The waitress looked across the room at the barkeep. And now, if Robin wasn’t mistaken, it looked like the waitress might be ready to cry.
“Ada?” said Robin, not entirely sure she’d gotten the waitress’ name right.
“Maybe,” she said. Then she turned to face Robin one last time, and any tears that might have been there were all gone. “But, just in case we don’t catch up,” she said, “I want you to remember this one thing.”
“What?” said Robin.
“You know now what your future is supposed to be,” said the waitress, “but when have you ever done things the way you were supposed to?”
* * *
When Robin, her brother, and her mother made the hike out to the bar the next afternoon, they were startled to find a padlock on the door and a sign in the window.

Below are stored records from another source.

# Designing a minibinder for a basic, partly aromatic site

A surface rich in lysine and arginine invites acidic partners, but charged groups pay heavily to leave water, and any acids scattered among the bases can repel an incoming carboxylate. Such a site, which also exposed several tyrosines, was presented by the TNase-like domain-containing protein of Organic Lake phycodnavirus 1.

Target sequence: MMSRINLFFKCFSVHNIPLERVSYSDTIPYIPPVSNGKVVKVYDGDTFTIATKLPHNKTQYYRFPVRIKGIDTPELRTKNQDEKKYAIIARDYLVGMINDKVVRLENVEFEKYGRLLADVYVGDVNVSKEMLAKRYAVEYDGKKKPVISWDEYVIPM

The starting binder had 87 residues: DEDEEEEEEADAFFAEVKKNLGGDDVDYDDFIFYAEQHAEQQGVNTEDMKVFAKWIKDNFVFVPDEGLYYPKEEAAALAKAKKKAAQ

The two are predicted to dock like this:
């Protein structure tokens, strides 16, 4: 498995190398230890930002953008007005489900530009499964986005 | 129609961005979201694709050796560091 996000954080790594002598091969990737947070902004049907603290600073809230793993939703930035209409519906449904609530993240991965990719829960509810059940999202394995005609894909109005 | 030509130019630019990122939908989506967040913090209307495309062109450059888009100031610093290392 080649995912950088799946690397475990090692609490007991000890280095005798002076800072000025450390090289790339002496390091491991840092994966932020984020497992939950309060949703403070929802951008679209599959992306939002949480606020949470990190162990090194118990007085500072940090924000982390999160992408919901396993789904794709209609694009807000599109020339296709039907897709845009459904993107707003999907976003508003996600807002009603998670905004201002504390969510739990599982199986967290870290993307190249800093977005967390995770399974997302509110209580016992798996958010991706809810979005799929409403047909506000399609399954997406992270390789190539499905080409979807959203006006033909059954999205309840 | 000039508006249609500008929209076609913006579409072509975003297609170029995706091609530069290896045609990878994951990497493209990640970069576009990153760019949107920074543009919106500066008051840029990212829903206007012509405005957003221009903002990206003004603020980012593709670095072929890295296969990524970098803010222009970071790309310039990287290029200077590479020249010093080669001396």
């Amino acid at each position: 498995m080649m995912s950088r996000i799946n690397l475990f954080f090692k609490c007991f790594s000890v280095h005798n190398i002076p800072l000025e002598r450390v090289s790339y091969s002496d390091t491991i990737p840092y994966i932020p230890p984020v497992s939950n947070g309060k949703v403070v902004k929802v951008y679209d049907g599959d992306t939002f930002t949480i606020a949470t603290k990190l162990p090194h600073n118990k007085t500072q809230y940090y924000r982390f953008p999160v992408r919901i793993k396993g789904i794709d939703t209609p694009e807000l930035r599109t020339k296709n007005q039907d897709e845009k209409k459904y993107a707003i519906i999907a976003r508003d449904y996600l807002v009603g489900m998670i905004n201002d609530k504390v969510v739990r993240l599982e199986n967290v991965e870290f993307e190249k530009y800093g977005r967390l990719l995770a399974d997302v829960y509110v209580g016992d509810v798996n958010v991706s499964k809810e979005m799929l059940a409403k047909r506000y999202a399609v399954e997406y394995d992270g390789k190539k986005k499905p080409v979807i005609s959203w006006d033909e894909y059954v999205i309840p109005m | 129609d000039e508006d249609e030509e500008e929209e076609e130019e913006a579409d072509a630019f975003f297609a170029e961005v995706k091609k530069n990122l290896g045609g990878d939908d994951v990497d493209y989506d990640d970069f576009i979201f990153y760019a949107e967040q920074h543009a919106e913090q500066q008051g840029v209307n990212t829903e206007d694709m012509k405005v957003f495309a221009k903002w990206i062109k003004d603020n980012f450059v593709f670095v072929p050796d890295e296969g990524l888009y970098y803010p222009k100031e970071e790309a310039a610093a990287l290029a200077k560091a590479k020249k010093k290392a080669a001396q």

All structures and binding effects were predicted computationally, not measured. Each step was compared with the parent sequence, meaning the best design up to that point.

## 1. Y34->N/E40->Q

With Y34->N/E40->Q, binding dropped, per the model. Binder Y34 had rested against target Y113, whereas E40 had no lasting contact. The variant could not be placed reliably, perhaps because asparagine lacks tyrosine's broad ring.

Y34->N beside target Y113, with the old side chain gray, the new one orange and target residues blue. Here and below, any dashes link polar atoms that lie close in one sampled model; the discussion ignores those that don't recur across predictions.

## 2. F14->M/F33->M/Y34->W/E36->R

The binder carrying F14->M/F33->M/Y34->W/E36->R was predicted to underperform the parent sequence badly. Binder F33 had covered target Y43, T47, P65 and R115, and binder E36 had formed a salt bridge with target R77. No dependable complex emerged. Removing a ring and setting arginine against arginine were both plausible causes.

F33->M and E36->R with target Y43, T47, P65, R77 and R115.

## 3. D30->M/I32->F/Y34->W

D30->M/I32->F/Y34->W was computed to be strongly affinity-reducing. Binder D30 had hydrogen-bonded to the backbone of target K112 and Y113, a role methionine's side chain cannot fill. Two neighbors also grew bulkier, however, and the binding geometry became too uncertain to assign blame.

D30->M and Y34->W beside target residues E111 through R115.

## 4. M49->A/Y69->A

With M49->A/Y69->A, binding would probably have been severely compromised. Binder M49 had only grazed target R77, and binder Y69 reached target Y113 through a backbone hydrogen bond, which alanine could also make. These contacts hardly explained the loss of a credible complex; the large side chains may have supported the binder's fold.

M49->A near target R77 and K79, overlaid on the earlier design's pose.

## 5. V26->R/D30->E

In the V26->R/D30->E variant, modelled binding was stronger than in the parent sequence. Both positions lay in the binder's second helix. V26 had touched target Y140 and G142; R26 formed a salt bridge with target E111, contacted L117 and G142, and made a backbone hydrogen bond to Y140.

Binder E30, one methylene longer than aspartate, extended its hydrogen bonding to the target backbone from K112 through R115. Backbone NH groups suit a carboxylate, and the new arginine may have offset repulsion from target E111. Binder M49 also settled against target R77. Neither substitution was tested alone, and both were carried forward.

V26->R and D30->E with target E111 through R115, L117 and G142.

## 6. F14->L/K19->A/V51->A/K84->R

“What do they mean by ‘closed permanently’?” asked Adam. “Do they mean, like, forever?”
Mom was too busy staring through the window and mumbling to herself to answer her son, so Robin told Adam: “Yes, stupid. That’s what it means.”
“But I was so close,” whined Adam. “I’d finally figured it out! I just needed, like, two more quarters.”
Robin’s mother told her to go check the side, so that’s what Robin did next. And though that door was locked too, Robin lingered for a moment when she saw a single garbage can they seemed to have left behind. And she lingered for one moment beyond that when she saw two words scrawled out on the lid in what looked like charcoal: OPEN ME.
Robin lifted the lid from the trash can and couldn’t believe what she saw. There, sitting atop a heap of ash, was a sliver of the newspaper she’d read the night before. It wasn’t much more than the headline—the rest had been burned away—but she finally saw the date.
September 29, 2006. That was the day she was going to die.
Robin started to cry. How could it be real? Just how?
She was shaking her head in disbelief when she saw a second scrap of newsprint that had survived the fire. She fished it out of the refuse, read it once to herself, then read it once more aloud—not even caring now if Adam or Mom overheard her.
Gates died just outside her apartment building in Cambridge, Massachusetts. She spent her final moments in the arms of Hannah Hamilton, the on-again off-again girlfriend who Gates called “the love of her life” and whose photo graced the cover of the singer’s final album “A Hand That Will Never Be a Fist.”
“The love of my life,” Robin said to herself. And then she said it again. And, as absurd as it was, just the idea of love made her sniffle back the last of her tears and wipe her eyes with her sleeve.
She was going to die, yes. But first she was going to fall in love.